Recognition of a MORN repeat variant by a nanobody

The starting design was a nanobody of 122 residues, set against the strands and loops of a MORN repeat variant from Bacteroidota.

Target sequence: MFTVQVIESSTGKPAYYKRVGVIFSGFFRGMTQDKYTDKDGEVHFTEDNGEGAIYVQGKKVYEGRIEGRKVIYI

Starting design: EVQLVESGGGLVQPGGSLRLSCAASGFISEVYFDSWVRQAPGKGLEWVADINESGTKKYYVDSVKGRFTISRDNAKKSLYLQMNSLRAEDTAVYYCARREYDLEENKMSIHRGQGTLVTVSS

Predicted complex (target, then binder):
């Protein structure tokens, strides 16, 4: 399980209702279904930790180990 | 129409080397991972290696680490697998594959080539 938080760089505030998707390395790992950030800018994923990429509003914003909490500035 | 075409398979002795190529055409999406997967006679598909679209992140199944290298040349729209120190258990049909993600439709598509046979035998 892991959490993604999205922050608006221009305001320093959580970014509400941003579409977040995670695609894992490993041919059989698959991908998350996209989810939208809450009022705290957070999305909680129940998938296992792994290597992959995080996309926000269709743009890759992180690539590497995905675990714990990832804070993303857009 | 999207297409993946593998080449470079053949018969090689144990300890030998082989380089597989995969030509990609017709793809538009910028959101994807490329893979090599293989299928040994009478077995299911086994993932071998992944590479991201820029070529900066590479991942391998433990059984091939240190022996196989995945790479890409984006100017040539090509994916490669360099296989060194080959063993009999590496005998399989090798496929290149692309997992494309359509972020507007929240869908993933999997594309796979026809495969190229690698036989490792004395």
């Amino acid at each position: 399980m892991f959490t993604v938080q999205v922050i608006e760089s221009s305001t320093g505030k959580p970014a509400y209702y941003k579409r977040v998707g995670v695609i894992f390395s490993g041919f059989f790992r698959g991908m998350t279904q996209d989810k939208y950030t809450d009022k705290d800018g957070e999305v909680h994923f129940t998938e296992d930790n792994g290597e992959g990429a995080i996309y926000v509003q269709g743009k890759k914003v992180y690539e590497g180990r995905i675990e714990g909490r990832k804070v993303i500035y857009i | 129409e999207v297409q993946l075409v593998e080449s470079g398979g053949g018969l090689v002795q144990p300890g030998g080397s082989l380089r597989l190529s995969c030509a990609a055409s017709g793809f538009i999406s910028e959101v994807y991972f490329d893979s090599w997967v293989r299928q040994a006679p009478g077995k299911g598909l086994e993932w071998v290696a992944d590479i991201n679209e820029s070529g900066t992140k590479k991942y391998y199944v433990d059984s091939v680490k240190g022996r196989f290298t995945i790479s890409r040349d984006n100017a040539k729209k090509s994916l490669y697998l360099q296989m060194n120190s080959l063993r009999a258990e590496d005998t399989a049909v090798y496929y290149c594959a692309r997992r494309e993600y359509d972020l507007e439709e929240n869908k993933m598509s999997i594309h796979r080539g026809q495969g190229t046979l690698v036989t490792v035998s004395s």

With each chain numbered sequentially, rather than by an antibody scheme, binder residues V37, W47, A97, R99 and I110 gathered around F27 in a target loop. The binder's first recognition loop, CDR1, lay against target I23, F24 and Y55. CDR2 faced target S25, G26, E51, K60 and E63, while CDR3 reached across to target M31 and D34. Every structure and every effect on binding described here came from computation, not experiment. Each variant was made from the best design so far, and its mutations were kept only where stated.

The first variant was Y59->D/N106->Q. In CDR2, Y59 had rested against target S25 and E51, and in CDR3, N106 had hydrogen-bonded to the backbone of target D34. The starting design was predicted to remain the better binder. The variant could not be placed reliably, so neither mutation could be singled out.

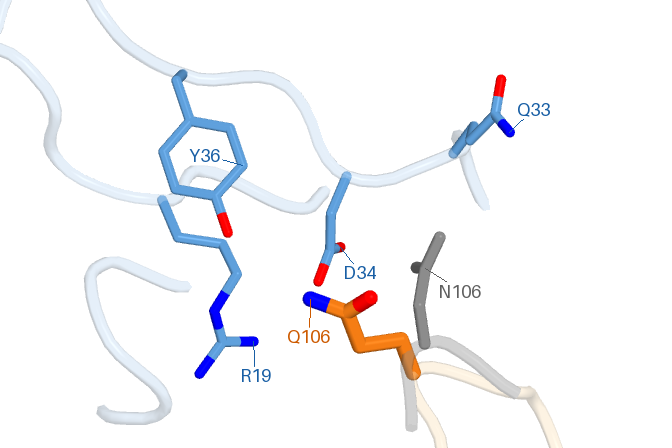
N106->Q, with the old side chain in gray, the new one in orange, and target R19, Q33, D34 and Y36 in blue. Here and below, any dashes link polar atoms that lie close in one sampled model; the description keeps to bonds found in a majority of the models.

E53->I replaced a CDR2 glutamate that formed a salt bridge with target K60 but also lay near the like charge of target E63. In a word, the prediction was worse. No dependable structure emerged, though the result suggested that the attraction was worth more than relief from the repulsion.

_ _ _ _ _

** GOAL OF THE EXERCISE **
Every line with "than" in it should be copied from the entries above.

** PROBLEM SOLUTION **
With each chain numbered sequentially, rather than by an antibody scheme, binder residues V37, W47, A97, R99 and I110 gathered around F27 in a target loop. The binder's first recognition loop, CDR1, lay against target I23, F24 and Y55. CDR2 faced target S25, G26, E51, K60 and E63, while CDR3 reached across to target M31 and D34. Every structure and every effect on binding described here came from computation, not experiment. Each variant was made from the best design so far, and its mutations were kept only where stated.
E53->I replaced a CDR2 glutamate that formed a salt bridge with target K60 but also lay near the like charge of target E63. In a word, the prediction was worse. No dependable structure emerged, though the result suggested that the attraction was worth more than relief from the repulsion.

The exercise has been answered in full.